Requirement: Word for word, reproduce every line of the data below.

Data to process:
━━━━━━

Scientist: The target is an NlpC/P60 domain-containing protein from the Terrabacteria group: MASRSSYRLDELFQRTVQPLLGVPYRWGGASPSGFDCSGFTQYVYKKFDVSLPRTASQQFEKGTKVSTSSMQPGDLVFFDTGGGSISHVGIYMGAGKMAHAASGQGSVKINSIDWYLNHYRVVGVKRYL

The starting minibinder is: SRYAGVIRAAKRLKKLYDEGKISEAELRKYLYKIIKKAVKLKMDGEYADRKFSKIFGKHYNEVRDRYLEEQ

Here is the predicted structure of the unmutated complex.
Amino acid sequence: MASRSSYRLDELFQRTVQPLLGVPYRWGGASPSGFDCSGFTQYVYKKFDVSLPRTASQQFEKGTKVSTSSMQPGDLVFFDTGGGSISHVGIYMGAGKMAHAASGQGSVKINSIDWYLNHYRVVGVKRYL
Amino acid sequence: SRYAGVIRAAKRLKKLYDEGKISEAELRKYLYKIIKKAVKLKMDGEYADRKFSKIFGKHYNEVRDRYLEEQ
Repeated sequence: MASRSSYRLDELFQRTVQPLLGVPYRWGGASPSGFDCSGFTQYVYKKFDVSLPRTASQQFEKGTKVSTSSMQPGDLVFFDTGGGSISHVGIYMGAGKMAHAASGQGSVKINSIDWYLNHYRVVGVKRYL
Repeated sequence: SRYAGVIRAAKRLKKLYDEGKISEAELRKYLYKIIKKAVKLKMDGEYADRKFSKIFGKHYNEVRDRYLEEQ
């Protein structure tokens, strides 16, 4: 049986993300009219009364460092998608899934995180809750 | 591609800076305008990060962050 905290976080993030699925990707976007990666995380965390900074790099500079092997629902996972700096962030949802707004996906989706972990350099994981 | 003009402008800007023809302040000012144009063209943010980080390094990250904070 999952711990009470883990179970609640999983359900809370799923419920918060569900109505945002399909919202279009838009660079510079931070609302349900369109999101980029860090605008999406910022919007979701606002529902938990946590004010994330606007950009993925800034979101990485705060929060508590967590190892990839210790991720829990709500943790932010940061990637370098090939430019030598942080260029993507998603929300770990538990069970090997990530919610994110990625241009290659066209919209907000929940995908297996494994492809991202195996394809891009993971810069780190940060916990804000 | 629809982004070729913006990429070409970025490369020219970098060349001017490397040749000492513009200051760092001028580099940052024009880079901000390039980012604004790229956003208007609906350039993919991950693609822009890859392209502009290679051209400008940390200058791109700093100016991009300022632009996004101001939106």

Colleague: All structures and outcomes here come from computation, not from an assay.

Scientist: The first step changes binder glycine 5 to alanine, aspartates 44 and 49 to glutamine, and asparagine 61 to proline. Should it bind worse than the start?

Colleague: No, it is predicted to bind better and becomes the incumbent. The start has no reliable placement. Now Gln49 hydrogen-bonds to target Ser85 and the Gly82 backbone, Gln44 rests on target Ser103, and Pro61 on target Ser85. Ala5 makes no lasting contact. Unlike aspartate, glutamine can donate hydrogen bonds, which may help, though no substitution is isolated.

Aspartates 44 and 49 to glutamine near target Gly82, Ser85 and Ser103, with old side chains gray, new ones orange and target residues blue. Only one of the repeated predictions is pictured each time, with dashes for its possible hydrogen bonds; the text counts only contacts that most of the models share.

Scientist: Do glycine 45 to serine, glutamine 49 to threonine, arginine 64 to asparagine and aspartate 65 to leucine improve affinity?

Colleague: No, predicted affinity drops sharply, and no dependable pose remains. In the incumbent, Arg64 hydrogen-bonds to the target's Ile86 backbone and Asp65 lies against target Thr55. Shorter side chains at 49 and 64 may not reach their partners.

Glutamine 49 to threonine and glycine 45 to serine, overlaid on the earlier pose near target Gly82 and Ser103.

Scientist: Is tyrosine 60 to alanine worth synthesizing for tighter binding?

━━━━━━

Answer to this problem:
Scientist: The target is an NlpC/P60 domain-containing protein from the Terrabacteria group: MASRSSYRLDELFQRTVQPLLGVPYRWGGASPSGFDCSGFTQYVYKKFDVSLPRTASQQFEKGTKVSTSSMQPGDLVFFDTGGGSISHVGIYMGAGKMAHAASGQGSVKINSIDWYLNHYRVVGVKRYL

The starting minibinder is: SRYAGVIRAAKRLKKLYDEGKISEAELRKYLYKIIKKAVKLKMDGEYADRKFSKIFGKHYNEVRDRYLEEQ

Here is the predicted structure of the unmutated complex.
Amino acid sequence: MASRSSYRLDELFQRTVQPLLGVPYRWGGASPSGFDCSGFTQYVYKKFDVSLPRTASQQFEKGTKVSTSSMQPGDLVFFDTGGGSISHVGIYMGAGKMAHAASGQGSVKINSIDWYLNHYRVVGVKRYL
Amino acid sequence: SRYAGVIRAAKRLKKLYDEGKISEAELRKYLYKIIKKAVKLKMDGEYADRKFSKIFGKHYNEVRDRYLEEQ
Repeated sequence: MASRSSYRLDELFQRTVQPLLGVPYRWGGASPSGFDCSGFTQYVYKKFDVSLPRTASQQFEKGTKVSTSSMQPGDLVFFDTGGGSISHVGIYMGAGKMAHAASGQGSVKINSIDWYLNHYRVVGVKRYL
Repeated sequence: SRYAGVIRAAKRLKKLYDEGKISEAELRKYLYKIIKKAVKLKMDGEYADRKFSKIFGKHYNEVRDRYLEEQ
């Protein structure tokens, strides 16, 4: 049986993300009219009364460092998608899934995180809750 | 591609800076305008990060962050 905290976080993030699925990707976007990666995380965390900074790099500079092997629902996972700096962030949802707004996906989706972990350099994981 | 003009402008800007023809302040000012144009063209943010980080390094990250904070 999952711990009470883990179970609640999983359900809370799923419920918060569900109505945002399909919202279009838009660079510079931070609302349900369109999101980029860090605008999406910022919007979701606002529902938990946590004010994330606007950009993925800034979101990485705060929060508590967590190892990839210790991720829990709500943790932010940061990637370098090939430019030598942080260029993507998603929300770990538990069970090997990530919610994110990625241009290659066209919209907000929940995908297996494994492809991202195996394809891009993971810069780190940060916990804000 | 629809982004070729913006990429070409970025490369020219970098060349001017490397040749000492513009200051760092001028580099940052024009880079901000390039980012604004790229956003208007609906350039993919991950693609822009890859392209502009290679051209400008940390200058791109700093100016991009300022632009996004101001939106």

Colleague: All structures and outcomes here come from computation, not from an assay.

Scientist: The first step changes binder glycine 5 to alanine, aspartates 44 and 49 to glutamine, and asparagine 61 to proline. Should it bind worse than the start?

Colleague: No, it is predicted to bind better and becomes the incumbent. The start has no reliable placement. Now Gln49 hydrogen-bonds to target Ser85 and the Gly82 backbone, Gln44 rests on target Ser103, and Pro61 on target Ser85. Ala5 makes no lasting contact. Unlike aspartate, glutamine can donate hydrogen bonds, which may help, though no substitution is isolated.

Aspartates 44 and 49 to glutamine near target Gly82, Ser85 and Ser103, with old side chains gray, new ones orange and target residues blue. Only one of the repeated predictions is pictured each time, with dashes for its possible hydrogen bonds; the text counts only contacts that most of the models share.

Scientist: Do glycine 45 to serine, glutamine 49 to threonine, arginine 64 to asparagine and aspartate 65 to leucine improve affinity?

Colleague: No, predicted affinity drops sharply, and no dependable pose remains. In the incumbent, Arg64 hydrogen-bonds to the target's Ile86 backbone and Asp65 lies against target Thr55. Shorter side chains at 49 and 64 may not reach their partners.

Glutamine 49 to threonine and glycine 45 to serine, overlaid on the earlier pose near target Gly82 and Ser103.

Scientist: Is tyrosine 60 to alanine worth synthesizing for tighter binding?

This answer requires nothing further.